This is the perfect midweek 'I've run out of time to make dinner' dish. Quick and simple but packed with flavour. Our turkey mince from Mahogany Creek is premium lean which makes it even better. Turkey mince is low in fat and we've kept the chilli sauce separate so you can control how hot you want it. Enjoy!
Fresh and local ingredients sourced from WA farms and local Perth suppliers.
Get startedOur vegetables and fruit come as fresh as can be, so please give them a quick wash before you get started.

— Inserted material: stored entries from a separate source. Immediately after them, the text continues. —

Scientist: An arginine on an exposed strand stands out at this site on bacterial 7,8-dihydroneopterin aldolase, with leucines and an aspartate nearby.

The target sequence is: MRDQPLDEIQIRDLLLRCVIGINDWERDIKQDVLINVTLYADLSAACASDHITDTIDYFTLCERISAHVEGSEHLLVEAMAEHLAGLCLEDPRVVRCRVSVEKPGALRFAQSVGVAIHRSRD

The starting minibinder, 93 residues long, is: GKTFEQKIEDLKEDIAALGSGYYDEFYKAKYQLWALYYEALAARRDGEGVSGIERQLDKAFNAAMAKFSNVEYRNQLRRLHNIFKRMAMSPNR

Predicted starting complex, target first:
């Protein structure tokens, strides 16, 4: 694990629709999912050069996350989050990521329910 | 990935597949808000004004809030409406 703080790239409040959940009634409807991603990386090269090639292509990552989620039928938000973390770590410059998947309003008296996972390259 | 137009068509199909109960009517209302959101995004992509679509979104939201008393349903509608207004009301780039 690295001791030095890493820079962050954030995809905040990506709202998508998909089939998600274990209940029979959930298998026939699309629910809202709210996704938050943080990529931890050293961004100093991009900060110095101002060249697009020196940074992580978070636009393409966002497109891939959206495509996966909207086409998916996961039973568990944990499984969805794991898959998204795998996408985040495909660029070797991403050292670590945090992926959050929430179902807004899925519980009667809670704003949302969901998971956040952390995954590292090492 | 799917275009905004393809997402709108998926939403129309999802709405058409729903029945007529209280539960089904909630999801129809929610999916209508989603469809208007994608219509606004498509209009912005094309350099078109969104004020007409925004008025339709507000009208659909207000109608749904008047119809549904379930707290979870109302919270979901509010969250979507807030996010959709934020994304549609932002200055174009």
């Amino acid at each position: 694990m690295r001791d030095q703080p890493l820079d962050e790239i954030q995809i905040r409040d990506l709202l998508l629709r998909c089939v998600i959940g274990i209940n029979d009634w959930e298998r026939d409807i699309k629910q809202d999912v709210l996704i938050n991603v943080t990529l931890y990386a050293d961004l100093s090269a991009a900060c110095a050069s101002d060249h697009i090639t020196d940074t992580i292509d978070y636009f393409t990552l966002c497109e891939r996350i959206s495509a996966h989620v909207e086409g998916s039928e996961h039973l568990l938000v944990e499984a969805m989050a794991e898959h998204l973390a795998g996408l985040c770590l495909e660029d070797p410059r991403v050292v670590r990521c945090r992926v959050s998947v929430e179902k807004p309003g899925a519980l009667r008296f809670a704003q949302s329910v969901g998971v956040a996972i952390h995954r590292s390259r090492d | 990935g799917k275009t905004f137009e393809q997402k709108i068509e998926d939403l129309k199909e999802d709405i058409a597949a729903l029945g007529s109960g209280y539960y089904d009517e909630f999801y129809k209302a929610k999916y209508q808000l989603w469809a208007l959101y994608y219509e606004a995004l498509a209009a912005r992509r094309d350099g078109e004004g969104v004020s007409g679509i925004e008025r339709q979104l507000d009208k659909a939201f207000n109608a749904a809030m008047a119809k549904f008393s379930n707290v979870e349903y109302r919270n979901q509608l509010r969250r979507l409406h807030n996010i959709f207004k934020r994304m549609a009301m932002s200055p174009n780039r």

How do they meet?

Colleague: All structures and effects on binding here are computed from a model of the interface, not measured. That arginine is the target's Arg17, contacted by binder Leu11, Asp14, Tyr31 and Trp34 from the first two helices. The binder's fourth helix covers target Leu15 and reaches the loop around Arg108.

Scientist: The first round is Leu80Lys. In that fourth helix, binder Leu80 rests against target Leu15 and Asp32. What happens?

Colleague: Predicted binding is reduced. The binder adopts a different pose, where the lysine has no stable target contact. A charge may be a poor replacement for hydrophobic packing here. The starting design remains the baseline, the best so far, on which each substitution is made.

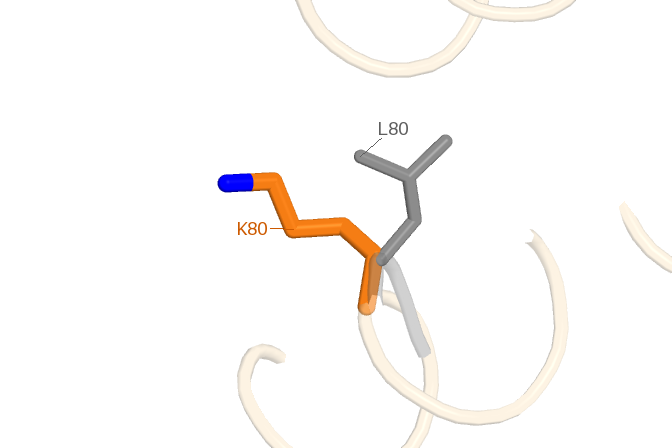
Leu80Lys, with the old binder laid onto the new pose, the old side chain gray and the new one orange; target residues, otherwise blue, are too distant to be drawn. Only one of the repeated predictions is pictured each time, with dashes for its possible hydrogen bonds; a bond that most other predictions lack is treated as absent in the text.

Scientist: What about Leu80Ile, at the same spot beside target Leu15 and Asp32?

As well as your basic cooking tools, you will need...
Frying-Pan
Bowl
Kettle
Boil a kettle (for step 3). Peel carrot and cut into matchsticks. De-seed capsicum and thinly slice. Trim radish and slice. Peel and mince garlic and ginger. Thinly slice spring onion on a slight angle. Pick coriander leaves (discarding stems).
Heat oil in a large non-stick fry pan over high heat. Once hot, add the turkey mince to the pan and fry for 10 minutes until golden brown and crispy, breaking up with a wooden spoon as you go.
In a large bowl add noodles and cover with boiling water. After 2 minutes separate noodles with a fork and cook for a further 3-4 minutes. Drain and toss in sesame oil. Keep warm.
Add the ginger and garlic to the mince and cook for 1 minute. Stir in the honey & soy and sriracha sauce (to taste) and cook a further 2 minutes.
Divide udon noodles between bowls and top with mince. Serve with carrot, capsicum, radish and spring onion. Drizzle over the miso and roasted sesame dressing. Garnish with coriander and sesame seeds. Enjoy!